Toilet training has historically been one of the earliest, clearest handoffs from home to the wider world. By age 4 or 5, most children in stable societies master it not merely as hygiene but as self-mastery: recognizing bodily signals, communicating needs, managing discomfort, and taking responsibility for a basic human function. When a quarter (or more) of children reach statutory school age still reliant on nappies or heavy adult intervention, it suggests a breakdown in the chain of expectations and routines that families once transmitted almost instinctively.

Several factors converge here. Excessive screen time, for both children and parents, emerges as a major culprit in staff surveys, with over half pointing to it as a key driver. Devices displace face-to-face interaction, delay language development, blunt attention spans, and reduce opportunities for the mundane but vital repetitions of daily caregiving that build independence. Rising living costs and stretched parental time play roles too: exhausted or time-poor caregivers may delay or avoid the messy, consistent work of potty training. Some reports hint at shifting attitudes, where certain parents view such basics as the school's domain rather than the home's. Add 15 years of declining local support services, and the result is a generation arriving at school gates less equipped for the structured environment ahead.

The implications ripple outward. Schools divert precious time and resources from curriculum to remediation, widening gaps for disadvantaged children who already face steeper climbs. Teachers express frustration at becoming de facto carers rather than educators. And society loses something subtler: the quiet confidence that comes from mastering one's body before tackling letters and numbers. A child who cannot reliably use a toilet is, in a literal sense, not fully autonomous, still tethered to adult intervention in ways that undermine the psychological shift toward independence that school demands.
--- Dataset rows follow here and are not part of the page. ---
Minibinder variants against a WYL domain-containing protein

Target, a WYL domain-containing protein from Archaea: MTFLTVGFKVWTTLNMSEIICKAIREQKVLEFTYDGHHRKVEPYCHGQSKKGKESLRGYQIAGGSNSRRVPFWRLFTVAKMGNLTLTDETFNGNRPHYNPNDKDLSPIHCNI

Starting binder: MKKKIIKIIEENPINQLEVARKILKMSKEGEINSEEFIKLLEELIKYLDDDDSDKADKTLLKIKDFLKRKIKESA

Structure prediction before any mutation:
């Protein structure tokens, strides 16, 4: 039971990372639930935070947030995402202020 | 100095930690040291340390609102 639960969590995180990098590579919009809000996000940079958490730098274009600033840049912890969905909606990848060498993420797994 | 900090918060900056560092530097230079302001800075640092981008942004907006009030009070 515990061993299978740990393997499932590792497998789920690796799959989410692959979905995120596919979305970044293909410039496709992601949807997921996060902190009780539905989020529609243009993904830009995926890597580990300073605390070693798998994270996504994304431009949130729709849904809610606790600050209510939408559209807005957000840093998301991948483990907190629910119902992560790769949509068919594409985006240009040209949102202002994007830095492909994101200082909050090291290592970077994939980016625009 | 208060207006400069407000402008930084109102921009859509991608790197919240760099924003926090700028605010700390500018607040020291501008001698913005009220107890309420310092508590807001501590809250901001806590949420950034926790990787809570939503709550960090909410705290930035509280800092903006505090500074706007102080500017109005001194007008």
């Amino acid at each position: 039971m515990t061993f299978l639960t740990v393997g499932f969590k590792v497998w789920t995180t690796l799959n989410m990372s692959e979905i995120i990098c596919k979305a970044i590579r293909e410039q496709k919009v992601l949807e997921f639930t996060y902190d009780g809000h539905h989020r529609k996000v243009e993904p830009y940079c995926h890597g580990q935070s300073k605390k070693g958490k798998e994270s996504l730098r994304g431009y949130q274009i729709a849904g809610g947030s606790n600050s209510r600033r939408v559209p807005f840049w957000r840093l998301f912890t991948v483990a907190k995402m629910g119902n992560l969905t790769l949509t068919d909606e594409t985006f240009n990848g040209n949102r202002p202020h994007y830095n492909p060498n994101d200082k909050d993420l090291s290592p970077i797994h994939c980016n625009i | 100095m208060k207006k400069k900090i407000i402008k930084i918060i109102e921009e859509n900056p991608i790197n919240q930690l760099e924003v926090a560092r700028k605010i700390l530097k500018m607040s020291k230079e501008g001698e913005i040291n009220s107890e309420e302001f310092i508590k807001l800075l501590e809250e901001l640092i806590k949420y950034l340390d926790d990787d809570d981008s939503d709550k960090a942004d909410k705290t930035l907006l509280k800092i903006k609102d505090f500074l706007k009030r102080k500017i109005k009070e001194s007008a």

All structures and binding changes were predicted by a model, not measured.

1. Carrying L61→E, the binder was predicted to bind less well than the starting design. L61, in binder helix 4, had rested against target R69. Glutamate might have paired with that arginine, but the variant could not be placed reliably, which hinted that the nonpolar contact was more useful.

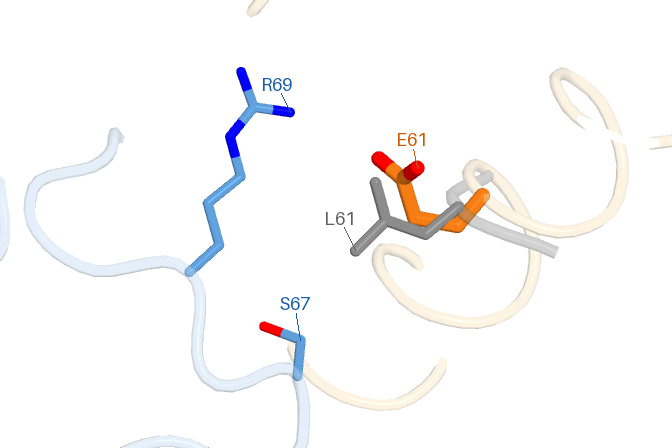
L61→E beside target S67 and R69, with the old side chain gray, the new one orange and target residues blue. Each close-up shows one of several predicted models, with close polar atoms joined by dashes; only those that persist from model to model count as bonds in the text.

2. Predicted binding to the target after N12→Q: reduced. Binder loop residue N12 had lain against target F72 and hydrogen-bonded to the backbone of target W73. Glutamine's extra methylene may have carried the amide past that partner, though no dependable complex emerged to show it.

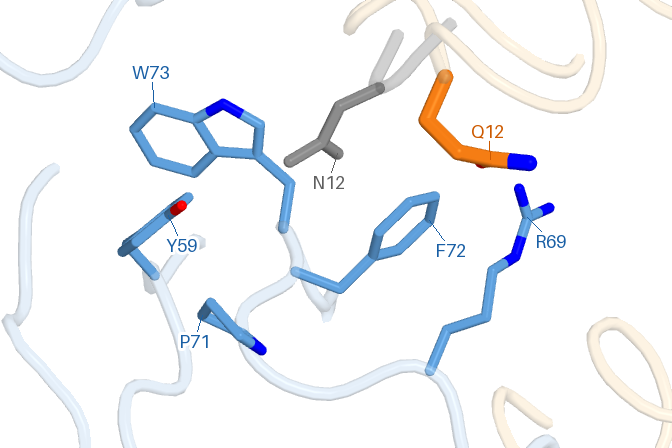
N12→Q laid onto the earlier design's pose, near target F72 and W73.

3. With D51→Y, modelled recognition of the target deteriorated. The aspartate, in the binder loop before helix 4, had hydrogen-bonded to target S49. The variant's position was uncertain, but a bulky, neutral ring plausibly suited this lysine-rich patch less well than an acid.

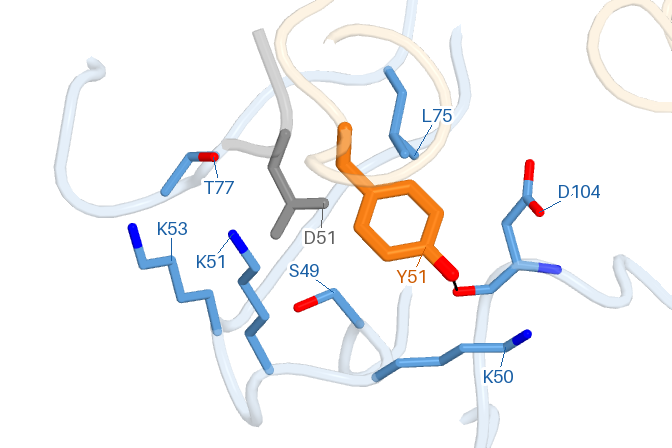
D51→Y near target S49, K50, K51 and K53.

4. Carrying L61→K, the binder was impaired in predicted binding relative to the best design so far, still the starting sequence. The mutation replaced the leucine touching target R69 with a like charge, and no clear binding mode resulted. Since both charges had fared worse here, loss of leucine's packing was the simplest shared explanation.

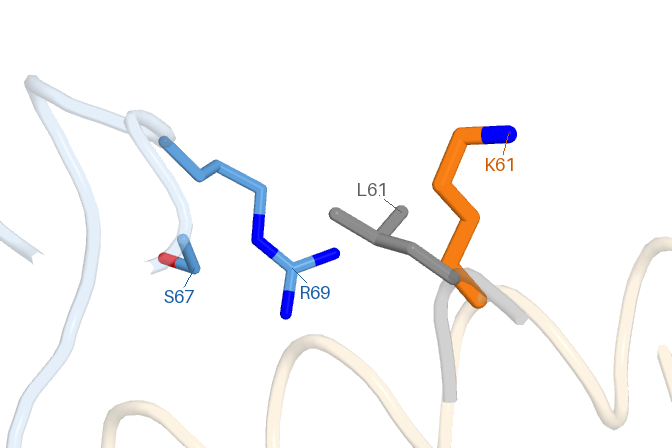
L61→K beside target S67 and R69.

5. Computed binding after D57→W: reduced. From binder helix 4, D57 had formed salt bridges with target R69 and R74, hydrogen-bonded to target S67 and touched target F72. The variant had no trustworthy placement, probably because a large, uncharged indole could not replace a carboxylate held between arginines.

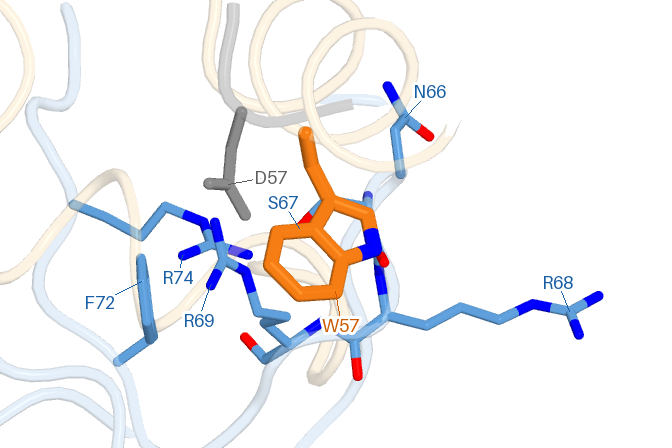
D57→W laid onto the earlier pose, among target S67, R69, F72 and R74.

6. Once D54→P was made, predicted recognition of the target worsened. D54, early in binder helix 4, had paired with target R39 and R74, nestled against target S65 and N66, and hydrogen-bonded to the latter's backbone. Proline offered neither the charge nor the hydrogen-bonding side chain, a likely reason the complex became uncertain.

This is what sinking into the mud of history looks like — not dramatic collapse, but gradual atrophy of the small disciplines and parental responsibilities that underpin civilisation. Toilet training is mundane, even comical to discuss, yet it is a civilisational baseline: the point at which a human stops being entirely dependent and begins participating in social order through self-regulation. When that baseline erodes, it reveals a culture no longer transmitting the fundamentals with the same rigour or expectation. The state can fund family hubs, issue guidance, or set targets (as the current government is attempting), but these are downstream fixes. The real upstream issue is cultural: a willingness to prioritise convenience, screens, or exhaustion over the patient, unglamorous work of raising capable humans.

If we cannot reliably hand off children who know how to use a toilet, dress themselves, feed without mess, and distinguish a book from a tablet, we are not merely failing at "school readiness." We are failing at readiness for adulthood itself.